> Exercise objective: Going through the entries below, copy out each line that contains "position".

> Raw data:
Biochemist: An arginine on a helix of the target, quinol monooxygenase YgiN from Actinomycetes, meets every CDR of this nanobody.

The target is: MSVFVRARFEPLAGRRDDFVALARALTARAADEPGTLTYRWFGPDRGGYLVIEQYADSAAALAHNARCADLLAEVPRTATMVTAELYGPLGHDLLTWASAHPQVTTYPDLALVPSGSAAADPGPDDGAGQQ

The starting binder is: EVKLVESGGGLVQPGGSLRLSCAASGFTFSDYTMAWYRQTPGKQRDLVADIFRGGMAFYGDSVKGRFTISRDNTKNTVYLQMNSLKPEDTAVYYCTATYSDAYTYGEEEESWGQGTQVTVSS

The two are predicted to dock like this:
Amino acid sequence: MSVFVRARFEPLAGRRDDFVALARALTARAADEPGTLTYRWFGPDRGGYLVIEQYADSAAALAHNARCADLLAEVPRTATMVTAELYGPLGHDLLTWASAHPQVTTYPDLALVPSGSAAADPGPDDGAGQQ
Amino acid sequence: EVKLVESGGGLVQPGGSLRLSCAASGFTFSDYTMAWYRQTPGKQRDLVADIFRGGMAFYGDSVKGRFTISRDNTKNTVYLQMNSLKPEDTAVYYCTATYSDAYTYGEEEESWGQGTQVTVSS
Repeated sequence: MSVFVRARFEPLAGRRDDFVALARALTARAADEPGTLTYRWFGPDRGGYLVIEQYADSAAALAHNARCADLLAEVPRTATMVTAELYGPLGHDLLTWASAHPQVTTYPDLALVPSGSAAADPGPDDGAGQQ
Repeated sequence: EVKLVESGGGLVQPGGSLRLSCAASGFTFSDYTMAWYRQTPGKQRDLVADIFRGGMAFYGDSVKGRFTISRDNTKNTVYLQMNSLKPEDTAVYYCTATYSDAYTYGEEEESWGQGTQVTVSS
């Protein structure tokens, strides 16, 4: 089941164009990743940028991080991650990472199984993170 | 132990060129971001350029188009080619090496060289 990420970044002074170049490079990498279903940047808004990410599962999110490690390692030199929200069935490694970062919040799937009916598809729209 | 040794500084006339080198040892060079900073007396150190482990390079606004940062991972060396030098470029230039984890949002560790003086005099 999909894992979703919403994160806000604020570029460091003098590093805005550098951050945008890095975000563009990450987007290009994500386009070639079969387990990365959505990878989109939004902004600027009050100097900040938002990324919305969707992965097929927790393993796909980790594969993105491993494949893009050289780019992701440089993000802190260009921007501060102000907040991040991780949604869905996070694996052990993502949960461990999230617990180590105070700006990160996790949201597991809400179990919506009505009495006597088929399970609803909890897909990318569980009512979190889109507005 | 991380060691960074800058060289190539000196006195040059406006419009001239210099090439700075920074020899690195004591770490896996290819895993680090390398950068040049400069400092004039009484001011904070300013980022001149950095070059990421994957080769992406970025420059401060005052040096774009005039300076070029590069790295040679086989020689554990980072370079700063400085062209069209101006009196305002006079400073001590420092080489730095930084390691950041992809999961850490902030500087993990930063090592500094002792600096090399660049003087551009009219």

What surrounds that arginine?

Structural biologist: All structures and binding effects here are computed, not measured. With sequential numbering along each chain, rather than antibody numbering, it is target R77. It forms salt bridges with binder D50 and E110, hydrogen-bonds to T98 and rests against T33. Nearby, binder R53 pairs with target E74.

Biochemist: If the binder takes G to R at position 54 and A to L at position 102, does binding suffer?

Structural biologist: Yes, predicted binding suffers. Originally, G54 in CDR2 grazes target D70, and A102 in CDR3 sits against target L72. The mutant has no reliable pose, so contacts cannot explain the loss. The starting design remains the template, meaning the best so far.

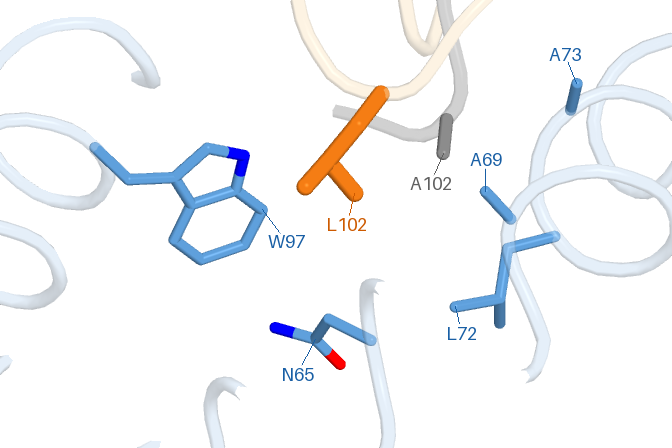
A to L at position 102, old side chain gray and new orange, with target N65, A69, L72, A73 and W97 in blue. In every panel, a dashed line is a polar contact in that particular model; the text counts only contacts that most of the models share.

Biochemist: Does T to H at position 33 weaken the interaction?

> Your solution:
Biochemist: If the binder takes G to R at position 54 and A to L at position 102, does binding suffer?
A to L at position 102, old side chain gray and new orange, with target N65, A69, L72, A73 and W97 in blue. In every panel, a dashed line is a polar contact in that particular model; the text counts only contacts that most of the models share.
Biochemist: Does T to H at position 33 weaken the interaction?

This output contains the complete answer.